有學者提出,并非所有的貪污罪對象都是公共財物。理由是根據《刑法》第二百七十一條第二款規定,國有公司、企業或者其他國有單位委派到非國有公司、企業以及其他單位從事公務的人員利用職務上的便利將本單位財物非法占為已有的,構成貪污罪。注意,《刑法》第二百七十一條第二款規定就是最后根據《刑法》第三百八十二條認定為貪污罪,而《刑法》第三百八十二條很明確要求對象是公共財物。實踐中,這種委派到非國有公司、企業的,主要就是發生在國有控股、參股的公司,里面包含有國資成分,才會發生委派,對象也可以是屬于公共財物,而且這類國資參股公司在認定犯罪數額時并不按照國資參股比例進行折算,侵吞多少都屬于國資。
二、國家工作人員的范圍,村干部特殊情況下才能認定為國家工作人員
1、純正的國家工作人員。就是在各級國家權力機關、行政機關、審判機關、檢察機關、軍隊、中國共產黨的各級機關、中國人民政治協商會議的各級機關中從事公務的人員。

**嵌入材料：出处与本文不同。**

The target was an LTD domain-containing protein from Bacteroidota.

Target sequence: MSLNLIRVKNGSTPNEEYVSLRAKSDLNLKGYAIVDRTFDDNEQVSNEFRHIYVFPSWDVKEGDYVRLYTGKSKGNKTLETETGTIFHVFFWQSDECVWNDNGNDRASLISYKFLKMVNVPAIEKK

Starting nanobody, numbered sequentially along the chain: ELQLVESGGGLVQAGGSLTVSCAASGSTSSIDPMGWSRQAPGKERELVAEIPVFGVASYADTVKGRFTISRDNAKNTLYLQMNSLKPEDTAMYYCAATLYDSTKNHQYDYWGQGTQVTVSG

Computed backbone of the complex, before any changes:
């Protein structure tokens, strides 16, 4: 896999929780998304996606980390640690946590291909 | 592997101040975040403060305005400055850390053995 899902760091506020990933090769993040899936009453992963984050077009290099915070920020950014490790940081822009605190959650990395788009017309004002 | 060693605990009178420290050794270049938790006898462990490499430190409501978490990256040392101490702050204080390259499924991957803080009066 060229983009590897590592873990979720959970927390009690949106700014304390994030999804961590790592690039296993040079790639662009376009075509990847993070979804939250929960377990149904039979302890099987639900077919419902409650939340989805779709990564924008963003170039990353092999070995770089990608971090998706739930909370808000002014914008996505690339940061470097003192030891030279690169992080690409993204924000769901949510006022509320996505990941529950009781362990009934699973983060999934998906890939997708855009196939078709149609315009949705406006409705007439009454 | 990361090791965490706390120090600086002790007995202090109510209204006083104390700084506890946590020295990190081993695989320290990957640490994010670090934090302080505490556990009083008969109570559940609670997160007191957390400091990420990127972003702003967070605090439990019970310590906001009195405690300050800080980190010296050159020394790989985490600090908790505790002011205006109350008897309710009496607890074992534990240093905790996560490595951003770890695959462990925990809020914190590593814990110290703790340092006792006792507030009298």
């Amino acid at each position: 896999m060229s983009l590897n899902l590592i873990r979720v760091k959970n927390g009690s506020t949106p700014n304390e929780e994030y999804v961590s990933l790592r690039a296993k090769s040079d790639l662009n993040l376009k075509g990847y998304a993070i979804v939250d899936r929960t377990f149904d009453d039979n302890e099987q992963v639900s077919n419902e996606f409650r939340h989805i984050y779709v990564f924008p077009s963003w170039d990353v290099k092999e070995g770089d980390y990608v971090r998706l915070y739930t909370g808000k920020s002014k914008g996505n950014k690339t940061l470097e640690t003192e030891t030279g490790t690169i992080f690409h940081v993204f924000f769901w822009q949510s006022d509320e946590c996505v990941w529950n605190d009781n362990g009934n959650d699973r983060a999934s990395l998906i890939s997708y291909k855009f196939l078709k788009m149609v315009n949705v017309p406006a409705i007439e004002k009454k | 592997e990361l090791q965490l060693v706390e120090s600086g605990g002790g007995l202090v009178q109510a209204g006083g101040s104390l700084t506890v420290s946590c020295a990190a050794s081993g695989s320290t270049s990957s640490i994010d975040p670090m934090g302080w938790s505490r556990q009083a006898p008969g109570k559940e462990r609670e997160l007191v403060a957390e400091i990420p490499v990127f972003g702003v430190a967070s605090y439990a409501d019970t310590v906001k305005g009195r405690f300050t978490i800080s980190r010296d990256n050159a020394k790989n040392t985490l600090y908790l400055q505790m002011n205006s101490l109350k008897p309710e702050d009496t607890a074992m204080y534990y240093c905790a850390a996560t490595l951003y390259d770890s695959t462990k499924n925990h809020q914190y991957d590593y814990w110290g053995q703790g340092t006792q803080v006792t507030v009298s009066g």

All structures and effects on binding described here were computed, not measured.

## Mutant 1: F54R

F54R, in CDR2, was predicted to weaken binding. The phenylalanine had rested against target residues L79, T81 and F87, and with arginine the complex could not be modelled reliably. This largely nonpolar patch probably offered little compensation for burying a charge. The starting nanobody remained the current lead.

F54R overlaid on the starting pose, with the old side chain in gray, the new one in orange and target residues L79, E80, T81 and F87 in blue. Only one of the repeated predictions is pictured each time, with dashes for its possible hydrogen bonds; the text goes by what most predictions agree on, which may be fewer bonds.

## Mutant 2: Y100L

2、次純正的國家工作人員。國有公司(純)、國有企業(純)、國有事業單位、人民團體(各民主黨派、各級共青團、工會、婦聯等群眾性組織)中從事公務的人員,這類人員以國家工作人員論。
3、欽差類國家工作人員。國家機關、國有公司(純)、國有企業(純)、國有事業單位委派到非國有公司、企業、事業單位、社會團體(學會、基金會、協會等)從事公務的人員,以國家工作人員論。(注意:此處委派主體沒有“人民團體”,實踐中要嚴格遵守罪行法定,如果遇到“人民團體”委派出去的人,不能認定為國家工作人員)
注意:事業單位有國有事業單位、集體事業單位、民營事業單位。國有事業單位是指國家投資興辦管理的科研、教育、文化、衛生等單位。集體事業單位,如農村衛生院、村辦中小學等。民營事業單位如民辦中小學、科研機構等,是由集體出資或私人出資設立的。上述第2、3種均系國有事業單位中以及國有事業單位委派出去的人員從事公務的人才能成為國家工作人員。

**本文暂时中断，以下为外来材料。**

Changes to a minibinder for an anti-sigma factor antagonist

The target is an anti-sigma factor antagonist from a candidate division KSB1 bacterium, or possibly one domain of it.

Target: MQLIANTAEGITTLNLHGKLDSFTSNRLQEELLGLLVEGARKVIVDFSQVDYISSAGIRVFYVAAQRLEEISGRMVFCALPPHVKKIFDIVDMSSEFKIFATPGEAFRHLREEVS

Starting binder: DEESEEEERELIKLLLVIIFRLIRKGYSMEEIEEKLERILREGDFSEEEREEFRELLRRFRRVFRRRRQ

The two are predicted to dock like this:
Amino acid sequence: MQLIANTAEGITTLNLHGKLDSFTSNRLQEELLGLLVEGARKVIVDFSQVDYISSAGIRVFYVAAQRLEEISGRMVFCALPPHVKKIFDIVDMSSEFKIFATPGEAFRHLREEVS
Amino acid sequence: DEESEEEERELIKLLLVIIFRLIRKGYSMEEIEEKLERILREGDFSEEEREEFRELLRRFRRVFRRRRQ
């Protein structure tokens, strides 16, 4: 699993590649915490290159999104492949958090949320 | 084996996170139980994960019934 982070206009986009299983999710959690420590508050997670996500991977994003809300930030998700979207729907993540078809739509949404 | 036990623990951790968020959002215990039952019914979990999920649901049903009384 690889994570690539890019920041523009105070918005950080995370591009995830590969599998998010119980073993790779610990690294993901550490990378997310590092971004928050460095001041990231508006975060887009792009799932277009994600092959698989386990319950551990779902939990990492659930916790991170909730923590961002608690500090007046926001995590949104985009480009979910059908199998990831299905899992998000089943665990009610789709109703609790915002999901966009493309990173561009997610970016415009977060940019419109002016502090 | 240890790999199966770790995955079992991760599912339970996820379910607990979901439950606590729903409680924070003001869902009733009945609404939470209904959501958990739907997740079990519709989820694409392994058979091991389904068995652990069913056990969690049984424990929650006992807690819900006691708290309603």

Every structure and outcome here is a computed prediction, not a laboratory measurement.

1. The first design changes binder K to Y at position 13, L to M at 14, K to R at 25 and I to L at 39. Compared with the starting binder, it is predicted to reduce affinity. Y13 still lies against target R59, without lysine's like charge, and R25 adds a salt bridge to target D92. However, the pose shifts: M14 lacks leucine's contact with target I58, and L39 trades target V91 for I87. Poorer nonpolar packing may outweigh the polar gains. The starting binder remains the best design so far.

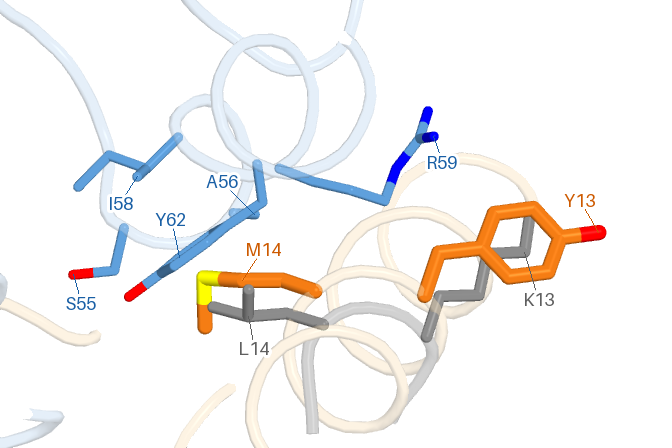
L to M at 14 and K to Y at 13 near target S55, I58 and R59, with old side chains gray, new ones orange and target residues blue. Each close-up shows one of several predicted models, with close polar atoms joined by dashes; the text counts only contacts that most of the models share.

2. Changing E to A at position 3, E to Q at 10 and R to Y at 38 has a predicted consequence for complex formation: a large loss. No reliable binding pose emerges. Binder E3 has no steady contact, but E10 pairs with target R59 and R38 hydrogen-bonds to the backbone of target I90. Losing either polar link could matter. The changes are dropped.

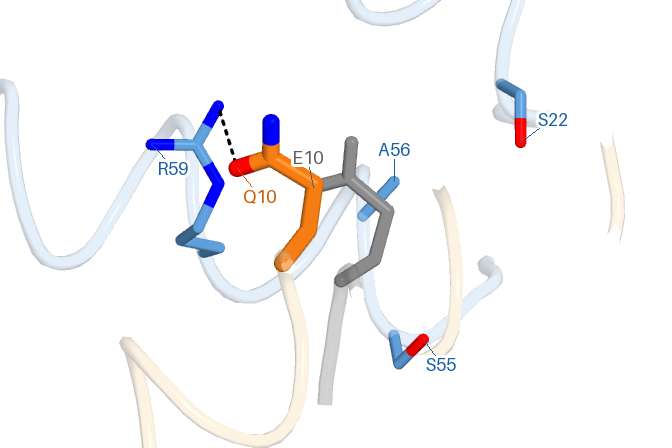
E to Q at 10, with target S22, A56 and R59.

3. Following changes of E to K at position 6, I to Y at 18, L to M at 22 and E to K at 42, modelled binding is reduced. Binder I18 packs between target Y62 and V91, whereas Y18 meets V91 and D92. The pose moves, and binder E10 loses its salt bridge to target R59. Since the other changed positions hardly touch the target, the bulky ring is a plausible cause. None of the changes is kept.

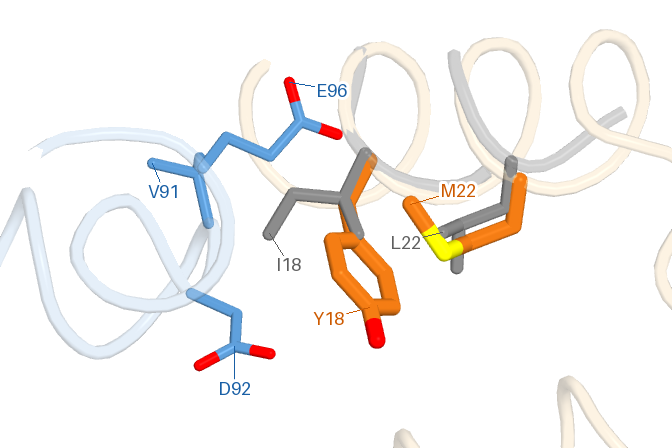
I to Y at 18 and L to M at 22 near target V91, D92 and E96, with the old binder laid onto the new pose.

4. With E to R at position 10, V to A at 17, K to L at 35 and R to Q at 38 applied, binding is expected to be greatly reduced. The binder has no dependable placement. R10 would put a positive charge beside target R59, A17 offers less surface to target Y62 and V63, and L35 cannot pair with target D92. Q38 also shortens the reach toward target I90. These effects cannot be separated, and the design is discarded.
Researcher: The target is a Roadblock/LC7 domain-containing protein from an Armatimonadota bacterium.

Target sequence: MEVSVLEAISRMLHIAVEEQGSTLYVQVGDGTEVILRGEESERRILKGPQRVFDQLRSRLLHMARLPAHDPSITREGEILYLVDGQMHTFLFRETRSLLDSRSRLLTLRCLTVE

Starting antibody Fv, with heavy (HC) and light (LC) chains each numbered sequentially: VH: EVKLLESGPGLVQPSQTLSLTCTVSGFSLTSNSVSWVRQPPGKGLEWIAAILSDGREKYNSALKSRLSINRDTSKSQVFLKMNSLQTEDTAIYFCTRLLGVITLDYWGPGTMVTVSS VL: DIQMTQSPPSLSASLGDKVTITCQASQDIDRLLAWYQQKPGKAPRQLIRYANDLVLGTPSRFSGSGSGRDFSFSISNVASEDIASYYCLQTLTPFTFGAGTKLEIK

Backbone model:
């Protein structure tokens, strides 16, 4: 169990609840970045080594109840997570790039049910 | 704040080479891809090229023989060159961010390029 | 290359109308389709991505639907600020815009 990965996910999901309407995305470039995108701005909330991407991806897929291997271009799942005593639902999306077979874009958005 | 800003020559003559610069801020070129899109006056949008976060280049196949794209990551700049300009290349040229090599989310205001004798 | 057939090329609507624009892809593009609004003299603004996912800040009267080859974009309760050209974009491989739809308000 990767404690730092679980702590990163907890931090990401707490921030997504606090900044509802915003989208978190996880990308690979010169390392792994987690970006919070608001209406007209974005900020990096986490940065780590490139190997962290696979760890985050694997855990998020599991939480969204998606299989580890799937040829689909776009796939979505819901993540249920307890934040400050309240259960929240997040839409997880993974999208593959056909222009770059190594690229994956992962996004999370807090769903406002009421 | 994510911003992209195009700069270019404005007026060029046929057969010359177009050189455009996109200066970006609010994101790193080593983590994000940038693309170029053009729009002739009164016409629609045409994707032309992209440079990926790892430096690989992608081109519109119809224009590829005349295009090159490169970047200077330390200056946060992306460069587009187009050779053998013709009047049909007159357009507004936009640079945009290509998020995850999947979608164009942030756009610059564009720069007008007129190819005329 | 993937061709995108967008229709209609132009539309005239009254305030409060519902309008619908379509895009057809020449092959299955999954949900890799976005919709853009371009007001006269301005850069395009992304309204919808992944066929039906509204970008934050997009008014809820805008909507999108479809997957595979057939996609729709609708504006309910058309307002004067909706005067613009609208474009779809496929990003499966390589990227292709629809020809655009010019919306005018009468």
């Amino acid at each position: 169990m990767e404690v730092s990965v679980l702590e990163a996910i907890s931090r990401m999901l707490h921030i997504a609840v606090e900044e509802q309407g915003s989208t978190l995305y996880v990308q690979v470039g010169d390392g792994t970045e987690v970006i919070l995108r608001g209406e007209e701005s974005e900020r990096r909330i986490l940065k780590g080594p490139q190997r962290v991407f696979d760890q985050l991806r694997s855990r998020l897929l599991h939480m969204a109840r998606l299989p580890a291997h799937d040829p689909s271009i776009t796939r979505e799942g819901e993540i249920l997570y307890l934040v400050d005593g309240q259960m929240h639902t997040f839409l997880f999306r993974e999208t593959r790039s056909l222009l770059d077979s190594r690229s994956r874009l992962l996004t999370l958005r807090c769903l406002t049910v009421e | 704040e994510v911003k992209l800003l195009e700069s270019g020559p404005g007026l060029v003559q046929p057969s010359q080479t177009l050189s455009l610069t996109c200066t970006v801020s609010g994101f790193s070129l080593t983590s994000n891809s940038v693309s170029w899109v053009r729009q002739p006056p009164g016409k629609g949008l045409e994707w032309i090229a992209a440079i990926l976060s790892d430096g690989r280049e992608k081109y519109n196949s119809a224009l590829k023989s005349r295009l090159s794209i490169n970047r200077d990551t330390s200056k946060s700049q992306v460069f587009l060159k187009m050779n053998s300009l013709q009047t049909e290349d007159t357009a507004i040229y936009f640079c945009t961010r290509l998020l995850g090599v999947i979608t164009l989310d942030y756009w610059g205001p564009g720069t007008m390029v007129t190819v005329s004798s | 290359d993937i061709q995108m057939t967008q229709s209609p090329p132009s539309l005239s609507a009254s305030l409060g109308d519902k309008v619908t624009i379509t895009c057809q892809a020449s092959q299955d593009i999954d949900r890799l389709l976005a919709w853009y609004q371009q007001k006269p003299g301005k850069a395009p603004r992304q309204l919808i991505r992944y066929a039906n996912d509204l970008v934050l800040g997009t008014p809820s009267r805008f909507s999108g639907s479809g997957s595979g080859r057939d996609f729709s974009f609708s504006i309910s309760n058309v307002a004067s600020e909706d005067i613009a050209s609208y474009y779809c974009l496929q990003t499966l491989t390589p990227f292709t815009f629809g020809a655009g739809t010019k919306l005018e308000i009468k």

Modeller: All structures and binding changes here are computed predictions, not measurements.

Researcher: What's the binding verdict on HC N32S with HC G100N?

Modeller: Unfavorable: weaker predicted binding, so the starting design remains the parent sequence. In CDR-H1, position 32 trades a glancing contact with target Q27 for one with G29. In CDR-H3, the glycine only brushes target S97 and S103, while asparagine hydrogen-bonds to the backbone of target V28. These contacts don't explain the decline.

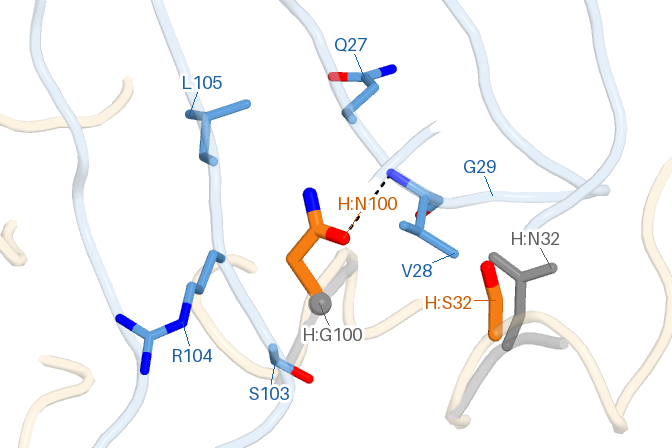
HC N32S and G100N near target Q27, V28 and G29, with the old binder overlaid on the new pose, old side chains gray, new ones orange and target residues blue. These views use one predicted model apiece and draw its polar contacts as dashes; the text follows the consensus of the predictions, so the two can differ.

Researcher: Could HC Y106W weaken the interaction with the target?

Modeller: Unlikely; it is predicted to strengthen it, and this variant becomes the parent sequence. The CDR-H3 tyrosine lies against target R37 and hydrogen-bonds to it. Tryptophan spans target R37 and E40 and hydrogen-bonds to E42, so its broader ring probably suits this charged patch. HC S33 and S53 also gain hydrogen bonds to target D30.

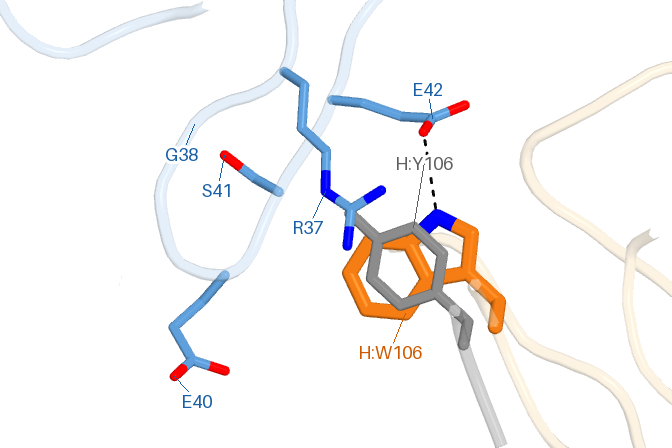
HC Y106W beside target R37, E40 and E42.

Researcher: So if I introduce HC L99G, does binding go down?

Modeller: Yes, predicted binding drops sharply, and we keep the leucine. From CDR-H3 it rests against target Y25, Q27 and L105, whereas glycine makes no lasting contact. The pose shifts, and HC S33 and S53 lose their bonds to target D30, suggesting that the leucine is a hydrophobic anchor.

人民團體具有官方和半官方性質的團體,跟一般在民政部門注冊登記的社會團體不同,社會團體中工作人員不屬于國家工作人員。
4、其他依照法律從事公務的人員。根據2003年11月13日最高人民法院的《全國法院審理經濟犯罪案件工作座談會紀要》規定,《刑法》第九十三條第二款規定的“其他依照法律從事公務的人員”具體包括:(1)依法履行職責的各級人民代表大會代表;(2)依法履行審判職責的人民陪審員;(3)協助鄉鎮人民政府、街道辦事處從事行政管理工作的村民委員會、居民委員會等農村和城市基層組織人員;(4)其他法律授權從事公務的人員。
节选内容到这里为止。